At the back of his mind Peter found himself wondering why Miss Baird hadn't gone to the trouble of reading the announcement on the notice-board. He was rather glad she hadn't—perhaps she had purposely ignored it. It gave him an opportunity of entering into conversation with the girl.
Already Anstey had found out quite a lot about Olive Baird. How, he refused to divulge, but it was pretty certain that the girl had let out little or nothing.
Olive Baird was motherless. Her father had married again to a woman only five years older than his daughter, and, instinctively scenting domestic trouble in the near future, Olive had determined to earn her own living—a task that she had already found to be far more difficult than the cultured girl had imagined.
Almost at the end of her resources—for she knew that she would receive neither sympathy nor help from her estranged parent—Olive remembered a distant relation, a girl but a few years older than herself, who had married an official holding an appointment in the Kenya Colony.

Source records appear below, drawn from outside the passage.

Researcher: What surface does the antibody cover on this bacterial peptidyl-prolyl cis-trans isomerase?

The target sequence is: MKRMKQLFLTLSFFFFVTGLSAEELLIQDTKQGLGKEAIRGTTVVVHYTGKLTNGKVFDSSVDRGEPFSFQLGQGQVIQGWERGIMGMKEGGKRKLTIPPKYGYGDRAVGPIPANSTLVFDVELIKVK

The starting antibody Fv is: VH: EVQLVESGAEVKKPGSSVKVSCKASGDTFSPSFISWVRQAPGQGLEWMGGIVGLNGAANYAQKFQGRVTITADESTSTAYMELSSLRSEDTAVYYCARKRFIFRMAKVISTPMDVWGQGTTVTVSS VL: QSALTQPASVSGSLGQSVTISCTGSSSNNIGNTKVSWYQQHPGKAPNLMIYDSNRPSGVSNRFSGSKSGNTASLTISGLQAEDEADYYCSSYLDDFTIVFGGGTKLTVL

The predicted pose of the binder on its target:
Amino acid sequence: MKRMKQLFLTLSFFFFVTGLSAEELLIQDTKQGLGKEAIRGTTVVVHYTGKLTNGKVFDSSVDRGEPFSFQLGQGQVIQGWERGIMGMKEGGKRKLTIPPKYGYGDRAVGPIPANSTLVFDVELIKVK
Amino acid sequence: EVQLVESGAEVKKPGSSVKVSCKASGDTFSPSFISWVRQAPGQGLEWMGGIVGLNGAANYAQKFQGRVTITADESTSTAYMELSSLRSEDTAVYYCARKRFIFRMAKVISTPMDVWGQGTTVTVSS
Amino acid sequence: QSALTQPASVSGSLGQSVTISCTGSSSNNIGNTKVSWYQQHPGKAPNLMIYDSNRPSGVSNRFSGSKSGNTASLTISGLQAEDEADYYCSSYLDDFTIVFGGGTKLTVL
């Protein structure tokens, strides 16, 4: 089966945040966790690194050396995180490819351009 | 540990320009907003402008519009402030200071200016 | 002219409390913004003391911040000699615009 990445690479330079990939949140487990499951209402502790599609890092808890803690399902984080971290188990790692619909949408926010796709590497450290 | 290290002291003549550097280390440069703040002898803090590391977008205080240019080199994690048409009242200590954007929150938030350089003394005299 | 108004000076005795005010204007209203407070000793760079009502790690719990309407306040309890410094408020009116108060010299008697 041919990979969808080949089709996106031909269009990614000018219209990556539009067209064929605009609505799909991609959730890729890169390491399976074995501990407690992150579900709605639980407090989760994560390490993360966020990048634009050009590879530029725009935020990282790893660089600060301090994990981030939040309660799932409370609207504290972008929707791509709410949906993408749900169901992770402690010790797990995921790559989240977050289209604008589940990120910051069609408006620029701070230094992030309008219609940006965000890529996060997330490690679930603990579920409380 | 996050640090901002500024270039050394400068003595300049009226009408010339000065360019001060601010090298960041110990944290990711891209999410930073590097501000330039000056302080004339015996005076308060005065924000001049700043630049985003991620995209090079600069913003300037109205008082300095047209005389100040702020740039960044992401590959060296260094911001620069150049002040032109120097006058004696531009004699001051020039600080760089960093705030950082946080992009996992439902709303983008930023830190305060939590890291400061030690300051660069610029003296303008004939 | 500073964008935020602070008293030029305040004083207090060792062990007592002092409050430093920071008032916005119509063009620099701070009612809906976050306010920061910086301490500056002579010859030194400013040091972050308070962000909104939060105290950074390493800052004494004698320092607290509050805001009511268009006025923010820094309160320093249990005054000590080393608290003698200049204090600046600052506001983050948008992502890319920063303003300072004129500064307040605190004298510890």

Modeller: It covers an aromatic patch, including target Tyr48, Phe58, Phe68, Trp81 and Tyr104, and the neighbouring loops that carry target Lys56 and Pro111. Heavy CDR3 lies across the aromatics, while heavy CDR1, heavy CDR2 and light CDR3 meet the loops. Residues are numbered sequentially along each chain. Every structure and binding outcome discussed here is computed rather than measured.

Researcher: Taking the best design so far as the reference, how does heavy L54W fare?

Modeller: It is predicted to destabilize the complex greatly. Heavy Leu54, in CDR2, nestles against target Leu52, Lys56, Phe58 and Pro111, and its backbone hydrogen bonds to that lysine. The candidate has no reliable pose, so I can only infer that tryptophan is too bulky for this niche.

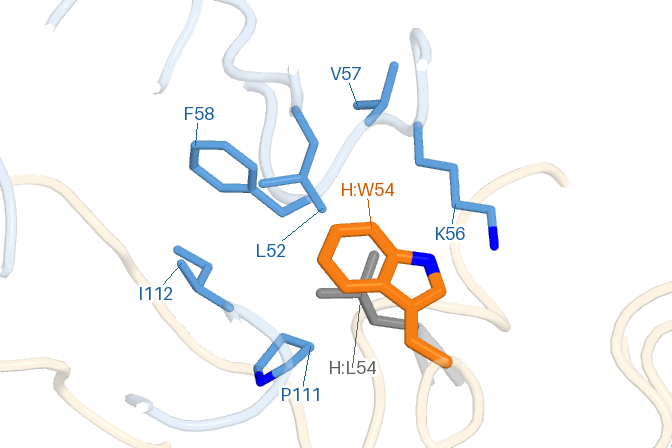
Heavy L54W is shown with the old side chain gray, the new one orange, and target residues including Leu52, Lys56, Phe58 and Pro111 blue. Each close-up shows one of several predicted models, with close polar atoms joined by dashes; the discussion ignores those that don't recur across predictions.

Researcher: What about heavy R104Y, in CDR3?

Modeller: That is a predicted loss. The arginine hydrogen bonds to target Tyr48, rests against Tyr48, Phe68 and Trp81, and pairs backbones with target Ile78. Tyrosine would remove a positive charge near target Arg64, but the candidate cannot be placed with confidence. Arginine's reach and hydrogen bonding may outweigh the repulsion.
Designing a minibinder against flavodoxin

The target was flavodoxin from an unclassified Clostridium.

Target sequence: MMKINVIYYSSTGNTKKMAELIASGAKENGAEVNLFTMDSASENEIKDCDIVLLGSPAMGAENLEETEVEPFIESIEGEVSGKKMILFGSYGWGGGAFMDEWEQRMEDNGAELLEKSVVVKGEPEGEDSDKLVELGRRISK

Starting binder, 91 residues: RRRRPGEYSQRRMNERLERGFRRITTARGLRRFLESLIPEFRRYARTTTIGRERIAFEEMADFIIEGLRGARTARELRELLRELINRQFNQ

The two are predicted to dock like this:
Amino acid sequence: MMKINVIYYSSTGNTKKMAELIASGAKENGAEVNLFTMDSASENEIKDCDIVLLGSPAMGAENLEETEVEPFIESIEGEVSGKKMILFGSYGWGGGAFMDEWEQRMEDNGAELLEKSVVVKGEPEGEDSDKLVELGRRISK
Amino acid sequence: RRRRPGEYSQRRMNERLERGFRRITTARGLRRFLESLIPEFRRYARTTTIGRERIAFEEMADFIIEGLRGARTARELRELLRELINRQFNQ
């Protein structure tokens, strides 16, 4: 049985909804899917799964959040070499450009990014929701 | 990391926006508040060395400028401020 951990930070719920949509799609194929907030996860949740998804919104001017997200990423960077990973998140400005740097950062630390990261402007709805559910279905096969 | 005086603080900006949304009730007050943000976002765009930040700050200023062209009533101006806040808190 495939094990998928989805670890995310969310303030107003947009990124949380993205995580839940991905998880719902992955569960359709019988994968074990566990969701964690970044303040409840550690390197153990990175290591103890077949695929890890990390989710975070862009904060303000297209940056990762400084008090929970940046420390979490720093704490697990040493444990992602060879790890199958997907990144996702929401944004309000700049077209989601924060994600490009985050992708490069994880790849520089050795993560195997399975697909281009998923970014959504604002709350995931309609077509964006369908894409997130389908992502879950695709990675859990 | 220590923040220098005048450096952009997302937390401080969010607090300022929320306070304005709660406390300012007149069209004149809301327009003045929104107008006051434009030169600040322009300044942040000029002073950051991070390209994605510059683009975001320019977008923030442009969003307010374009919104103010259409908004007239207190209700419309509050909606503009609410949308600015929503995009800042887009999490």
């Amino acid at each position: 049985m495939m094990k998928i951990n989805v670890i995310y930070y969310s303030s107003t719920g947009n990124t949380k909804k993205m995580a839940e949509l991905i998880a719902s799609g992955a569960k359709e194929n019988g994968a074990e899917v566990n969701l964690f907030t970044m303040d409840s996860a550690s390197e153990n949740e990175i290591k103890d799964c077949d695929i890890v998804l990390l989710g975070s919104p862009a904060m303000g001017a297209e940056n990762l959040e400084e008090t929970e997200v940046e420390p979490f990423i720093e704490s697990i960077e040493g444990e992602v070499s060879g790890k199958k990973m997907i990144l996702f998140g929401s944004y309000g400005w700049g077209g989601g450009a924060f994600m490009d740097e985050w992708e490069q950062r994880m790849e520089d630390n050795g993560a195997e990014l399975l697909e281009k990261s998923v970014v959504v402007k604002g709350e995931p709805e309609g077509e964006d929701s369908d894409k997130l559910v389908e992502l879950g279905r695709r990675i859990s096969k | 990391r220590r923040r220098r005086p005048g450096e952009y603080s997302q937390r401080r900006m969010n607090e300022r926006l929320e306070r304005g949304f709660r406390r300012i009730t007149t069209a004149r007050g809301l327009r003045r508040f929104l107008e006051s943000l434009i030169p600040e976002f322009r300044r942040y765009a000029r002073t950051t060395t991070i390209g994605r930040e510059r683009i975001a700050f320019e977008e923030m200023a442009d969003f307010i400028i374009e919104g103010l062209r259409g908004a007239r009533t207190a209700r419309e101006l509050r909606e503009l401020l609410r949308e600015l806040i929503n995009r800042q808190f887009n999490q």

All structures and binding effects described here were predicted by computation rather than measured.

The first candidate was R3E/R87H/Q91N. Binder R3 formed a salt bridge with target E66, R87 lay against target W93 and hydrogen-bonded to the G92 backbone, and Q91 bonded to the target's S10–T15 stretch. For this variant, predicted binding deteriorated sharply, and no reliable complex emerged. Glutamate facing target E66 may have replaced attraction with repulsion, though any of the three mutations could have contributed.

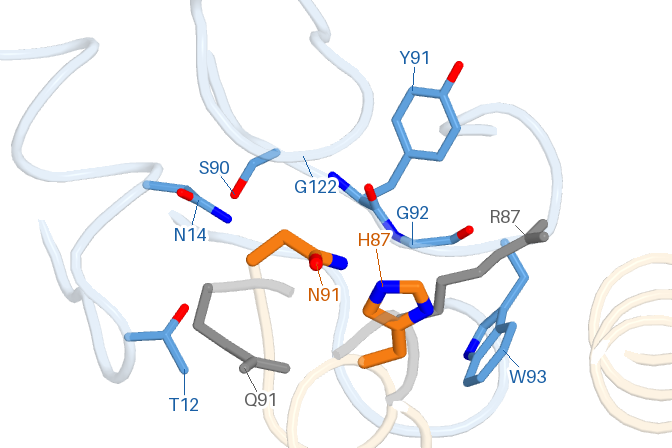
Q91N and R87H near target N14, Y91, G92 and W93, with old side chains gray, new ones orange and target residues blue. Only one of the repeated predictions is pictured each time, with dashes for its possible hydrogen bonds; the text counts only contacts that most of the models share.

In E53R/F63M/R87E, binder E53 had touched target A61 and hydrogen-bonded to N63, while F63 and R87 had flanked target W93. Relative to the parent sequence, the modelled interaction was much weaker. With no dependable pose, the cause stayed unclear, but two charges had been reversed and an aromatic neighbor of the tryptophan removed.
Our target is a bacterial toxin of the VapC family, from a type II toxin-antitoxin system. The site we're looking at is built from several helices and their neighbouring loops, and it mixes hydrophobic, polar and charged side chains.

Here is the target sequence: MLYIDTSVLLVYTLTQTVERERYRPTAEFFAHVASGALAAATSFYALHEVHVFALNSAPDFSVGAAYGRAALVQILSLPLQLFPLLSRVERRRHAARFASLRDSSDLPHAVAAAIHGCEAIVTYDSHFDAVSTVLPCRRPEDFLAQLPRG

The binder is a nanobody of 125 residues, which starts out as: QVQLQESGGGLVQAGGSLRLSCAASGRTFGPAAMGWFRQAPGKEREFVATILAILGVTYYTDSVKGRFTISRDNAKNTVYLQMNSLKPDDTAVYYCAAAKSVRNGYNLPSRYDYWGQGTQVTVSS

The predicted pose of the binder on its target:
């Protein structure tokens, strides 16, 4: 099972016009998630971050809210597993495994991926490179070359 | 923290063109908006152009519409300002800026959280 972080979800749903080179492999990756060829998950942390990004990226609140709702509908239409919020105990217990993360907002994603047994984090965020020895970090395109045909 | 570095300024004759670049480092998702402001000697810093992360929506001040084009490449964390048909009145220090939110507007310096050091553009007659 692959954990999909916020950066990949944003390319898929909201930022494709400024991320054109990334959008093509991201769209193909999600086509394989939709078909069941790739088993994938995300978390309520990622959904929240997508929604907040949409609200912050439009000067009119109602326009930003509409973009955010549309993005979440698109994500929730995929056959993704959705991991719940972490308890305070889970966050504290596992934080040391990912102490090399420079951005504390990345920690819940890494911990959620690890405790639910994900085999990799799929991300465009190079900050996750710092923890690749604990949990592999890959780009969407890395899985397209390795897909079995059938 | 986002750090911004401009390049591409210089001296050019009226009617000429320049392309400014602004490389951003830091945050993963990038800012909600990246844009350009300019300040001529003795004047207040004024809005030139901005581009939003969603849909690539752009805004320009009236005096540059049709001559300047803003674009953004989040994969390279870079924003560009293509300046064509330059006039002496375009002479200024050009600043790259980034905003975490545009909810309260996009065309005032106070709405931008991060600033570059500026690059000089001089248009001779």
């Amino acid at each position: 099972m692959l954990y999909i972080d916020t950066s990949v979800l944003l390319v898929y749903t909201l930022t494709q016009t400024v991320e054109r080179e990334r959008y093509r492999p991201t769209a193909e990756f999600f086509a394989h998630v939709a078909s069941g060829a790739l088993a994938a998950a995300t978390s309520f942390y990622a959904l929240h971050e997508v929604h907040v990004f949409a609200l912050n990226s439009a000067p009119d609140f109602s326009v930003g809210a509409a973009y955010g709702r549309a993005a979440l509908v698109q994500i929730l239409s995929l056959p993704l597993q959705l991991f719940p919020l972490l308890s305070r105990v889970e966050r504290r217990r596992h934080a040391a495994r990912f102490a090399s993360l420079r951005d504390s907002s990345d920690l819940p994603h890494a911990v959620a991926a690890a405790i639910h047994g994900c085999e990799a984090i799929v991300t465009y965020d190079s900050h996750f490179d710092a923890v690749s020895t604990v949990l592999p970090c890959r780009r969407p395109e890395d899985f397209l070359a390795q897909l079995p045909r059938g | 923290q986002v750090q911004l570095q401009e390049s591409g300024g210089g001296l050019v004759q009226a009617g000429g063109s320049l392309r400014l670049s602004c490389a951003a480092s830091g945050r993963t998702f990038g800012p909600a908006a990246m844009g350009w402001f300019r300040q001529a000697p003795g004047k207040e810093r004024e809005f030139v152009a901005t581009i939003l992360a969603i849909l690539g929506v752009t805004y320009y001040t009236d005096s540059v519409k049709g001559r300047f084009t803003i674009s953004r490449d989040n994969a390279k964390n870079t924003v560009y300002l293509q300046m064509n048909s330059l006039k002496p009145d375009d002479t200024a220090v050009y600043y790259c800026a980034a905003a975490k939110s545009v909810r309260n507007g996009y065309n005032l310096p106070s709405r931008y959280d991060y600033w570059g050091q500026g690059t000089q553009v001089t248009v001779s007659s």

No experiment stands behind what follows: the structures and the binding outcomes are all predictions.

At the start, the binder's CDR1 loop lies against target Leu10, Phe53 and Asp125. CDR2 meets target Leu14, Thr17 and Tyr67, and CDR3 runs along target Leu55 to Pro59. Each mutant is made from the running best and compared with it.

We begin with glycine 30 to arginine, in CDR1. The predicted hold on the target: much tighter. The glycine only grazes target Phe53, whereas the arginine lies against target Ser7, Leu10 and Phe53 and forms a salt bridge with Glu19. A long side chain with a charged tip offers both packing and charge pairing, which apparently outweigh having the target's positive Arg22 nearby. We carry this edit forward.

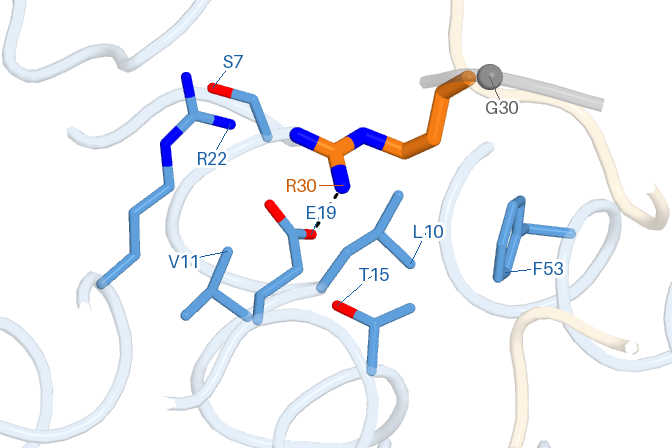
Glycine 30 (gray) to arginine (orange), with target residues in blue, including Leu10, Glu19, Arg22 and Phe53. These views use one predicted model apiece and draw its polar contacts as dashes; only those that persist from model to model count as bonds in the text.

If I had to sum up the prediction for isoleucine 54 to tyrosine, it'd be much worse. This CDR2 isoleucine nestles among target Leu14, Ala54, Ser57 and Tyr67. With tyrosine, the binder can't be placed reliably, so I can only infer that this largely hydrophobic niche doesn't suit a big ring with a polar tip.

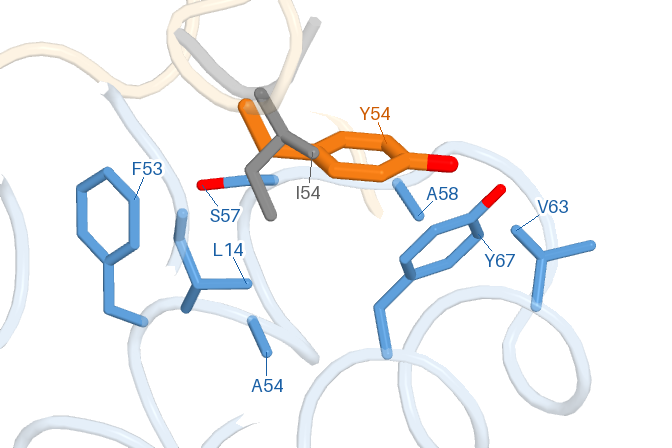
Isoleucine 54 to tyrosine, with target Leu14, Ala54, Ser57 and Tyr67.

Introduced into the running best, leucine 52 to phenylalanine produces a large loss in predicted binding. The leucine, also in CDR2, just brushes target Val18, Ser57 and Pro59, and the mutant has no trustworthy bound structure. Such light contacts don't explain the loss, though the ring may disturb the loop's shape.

To her Olive wrote, asking if there might be any post open to her in the district. Three months elapsed before the reply came—that there was a warm welcome awaiting her. Enclosed was a banker's draft, enough, and only enough, to pay for her passage out and to provide a necessary and simple outfit.
Before the West Barbican was many days out Mrs. Shallop, in one of her few amiable moods, had asked the friendless and reserved girl if she would, for a small remuneration, give her a couple of hours a day for the purpose of reading to her.
"My eyes aren't what they were," explained Mrs. Shallop. "And it's deadly dull on this ship when I can't even read."
So Olive thankfully accepted the post, because it helped her to pay her way; and, even when Mrs. Shallop had her almost at her beck and call, the girl did her best to keep on good terms with her.